__WORK REQUIRED__. Provide again, from the entries below, every line from the one containing "G55D beside target Asp63, Glu66 and Lys67." through the one containing "## Trial 6: G103Y", exactly as written, and no other line.

(GIVEN RECORDS begins)

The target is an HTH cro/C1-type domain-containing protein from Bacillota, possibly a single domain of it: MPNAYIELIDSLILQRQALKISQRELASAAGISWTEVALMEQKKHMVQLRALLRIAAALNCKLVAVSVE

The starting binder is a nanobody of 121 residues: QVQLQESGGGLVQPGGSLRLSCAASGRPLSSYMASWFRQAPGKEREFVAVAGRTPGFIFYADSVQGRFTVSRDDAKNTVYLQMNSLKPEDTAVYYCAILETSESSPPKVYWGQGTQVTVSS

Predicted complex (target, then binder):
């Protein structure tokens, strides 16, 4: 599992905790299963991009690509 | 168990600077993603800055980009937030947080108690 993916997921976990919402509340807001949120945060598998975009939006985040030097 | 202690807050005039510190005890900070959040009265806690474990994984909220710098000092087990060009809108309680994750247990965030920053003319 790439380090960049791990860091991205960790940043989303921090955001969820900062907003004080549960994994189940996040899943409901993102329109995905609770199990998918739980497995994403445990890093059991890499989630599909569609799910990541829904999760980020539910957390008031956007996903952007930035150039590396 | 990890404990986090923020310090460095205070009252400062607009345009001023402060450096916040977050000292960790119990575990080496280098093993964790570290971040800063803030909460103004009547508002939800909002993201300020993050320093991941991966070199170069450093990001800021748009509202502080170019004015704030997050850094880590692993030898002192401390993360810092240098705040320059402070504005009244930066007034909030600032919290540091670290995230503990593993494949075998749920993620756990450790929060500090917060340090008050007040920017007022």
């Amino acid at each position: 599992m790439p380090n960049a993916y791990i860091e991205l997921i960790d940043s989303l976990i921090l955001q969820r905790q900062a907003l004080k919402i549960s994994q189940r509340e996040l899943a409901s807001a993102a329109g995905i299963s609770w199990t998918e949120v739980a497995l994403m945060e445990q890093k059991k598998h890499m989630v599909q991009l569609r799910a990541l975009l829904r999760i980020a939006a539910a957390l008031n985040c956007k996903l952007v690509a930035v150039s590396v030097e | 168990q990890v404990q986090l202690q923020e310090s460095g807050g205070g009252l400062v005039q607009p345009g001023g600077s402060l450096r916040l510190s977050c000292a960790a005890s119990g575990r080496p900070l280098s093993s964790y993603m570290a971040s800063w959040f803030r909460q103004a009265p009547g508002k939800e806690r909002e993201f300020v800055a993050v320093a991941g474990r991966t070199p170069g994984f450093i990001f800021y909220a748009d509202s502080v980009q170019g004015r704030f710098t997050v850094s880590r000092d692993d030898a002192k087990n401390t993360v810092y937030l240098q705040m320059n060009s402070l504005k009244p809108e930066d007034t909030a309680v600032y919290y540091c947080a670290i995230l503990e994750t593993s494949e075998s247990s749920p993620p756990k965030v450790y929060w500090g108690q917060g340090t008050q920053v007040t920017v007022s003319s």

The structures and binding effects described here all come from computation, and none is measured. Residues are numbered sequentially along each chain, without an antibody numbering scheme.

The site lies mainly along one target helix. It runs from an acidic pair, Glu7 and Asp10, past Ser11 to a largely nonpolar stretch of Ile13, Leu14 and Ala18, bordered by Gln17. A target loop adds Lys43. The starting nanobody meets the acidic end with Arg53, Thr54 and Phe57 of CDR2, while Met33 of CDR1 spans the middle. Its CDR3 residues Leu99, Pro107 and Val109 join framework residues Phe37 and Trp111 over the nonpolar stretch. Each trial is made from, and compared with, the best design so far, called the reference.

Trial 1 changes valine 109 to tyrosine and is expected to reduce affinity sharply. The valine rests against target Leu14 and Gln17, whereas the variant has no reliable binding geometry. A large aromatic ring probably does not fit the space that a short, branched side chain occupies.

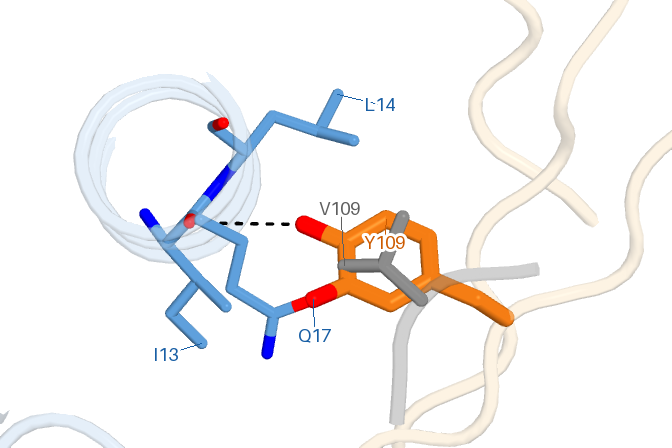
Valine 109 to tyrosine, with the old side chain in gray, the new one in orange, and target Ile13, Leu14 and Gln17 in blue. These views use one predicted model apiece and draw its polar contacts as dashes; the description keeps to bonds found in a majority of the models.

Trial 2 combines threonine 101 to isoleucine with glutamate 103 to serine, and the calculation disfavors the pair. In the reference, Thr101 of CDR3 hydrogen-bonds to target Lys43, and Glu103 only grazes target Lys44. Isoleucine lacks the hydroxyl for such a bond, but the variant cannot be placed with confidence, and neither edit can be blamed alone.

(GIVEN RECORDS ends)
(GIVEN RECORDS begins)

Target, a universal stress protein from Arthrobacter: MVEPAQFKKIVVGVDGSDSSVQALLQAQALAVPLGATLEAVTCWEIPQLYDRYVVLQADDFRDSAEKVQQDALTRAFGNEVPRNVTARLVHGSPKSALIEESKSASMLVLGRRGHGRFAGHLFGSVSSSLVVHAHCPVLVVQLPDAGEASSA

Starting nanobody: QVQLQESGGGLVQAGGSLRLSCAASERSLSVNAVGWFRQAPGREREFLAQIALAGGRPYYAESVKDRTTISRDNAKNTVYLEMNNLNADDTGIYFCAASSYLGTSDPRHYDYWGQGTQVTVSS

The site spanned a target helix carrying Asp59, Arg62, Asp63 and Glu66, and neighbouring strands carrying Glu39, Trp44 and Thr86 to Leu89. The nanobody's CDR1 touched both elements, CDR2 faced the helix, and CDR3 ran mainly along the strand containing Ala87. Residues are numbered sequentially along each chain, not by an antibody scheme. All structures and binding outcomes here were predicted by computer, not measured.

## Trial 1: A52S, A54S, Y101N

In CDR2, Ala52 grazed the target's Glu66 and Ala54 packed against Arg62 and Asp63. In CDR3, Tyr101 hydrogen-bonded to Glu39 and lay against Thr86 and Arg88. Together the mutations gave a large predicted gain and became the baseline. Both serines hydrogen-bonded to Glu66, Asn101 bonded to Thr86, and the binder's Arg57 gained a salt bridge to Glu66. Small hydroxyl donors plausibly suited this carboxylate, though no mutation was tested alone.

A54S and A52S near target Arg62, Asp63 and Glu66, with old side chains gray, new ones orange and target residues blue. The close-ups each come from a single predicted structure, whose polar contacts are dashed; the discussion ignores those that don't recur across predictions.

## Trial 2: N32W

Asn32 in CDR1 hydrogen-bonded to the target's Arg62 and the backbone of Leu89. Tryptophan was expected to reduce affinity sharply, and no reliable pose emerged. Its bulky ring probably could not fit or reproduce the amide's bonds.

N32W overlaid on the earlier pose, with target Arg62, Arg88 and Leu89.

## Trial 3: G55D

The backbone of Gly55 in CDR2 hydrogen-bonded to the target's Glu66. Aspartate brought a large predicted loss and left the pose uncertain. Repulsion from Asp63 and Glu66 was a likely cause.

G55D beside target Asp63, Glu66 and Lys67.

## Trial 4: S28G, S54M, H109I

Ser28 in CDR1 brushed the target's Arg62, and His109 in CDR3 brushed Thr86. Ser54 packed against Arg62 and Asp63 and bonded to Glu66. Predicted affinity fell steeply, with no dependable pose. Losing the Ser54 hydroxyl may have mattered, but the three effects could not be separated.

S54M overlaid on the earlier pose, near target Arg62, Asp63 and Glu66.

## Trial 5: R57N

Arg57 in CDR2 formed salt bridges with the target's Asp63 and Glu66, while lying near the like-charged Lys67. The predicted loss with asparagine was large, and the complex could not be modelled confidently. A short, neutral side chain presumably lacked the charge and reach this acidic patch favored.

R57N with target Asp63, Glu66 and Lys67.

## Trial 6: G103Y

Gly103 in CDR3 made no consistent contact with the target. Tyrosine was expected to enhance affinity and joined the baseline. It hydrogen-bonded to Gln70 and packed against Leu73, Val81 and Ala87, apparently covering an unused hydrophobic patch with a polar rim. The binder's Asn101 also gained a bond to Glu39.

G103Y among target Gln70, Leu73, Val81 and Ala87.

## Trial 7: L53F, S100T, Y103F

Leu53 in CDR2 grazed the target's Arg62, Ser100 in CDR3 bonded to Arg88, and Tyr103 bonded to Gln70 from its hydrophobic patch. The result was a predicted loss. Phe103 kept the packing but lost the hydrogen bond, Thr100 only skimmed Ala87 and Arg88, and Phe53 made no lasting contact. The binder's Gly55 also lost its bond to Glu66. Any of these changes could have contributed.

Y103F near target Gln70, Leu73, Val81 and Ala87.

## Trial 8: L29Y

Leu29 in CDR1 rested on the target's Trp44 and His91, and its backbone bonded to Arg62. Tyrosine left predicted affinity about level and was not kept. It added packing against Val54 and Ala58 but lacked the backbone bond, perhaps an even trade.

(GIVEN RECORDS ends)

__SOLVED PROBLEM__.
G55D beside target Asp63, Glu66 and Lys67.

## Trial 4: S28G, S54M, H109I

Ser28 in CDR1 brushed the target's Arg62, and His109 in CDR3 brushed Thr86. Ser54 packed against Arg62 and Asp63 and bonded to Glu66. Predicted affinity fell steeply, with no dependable pose. Losing the Ser54 hydroxyl may have mattered, but the three effects could not be separated.

S54M overlaid on the earlier pose, near target Arg62, Asp63 and Glu66.

## Trial 5: R57N

Arg57 in CDR2 formed salt bridges with the target's Asp63 and Glu66, while lying near the like-charged Lys67. The predicted loss with asparagine was large, and the complex could not be modelled confidently. A short, neutral side chain presumably lacked the charge and reach this acidic patch favored.

R57N with target Asp63, Glu66 and Lys67.

## Trial 6: G103Y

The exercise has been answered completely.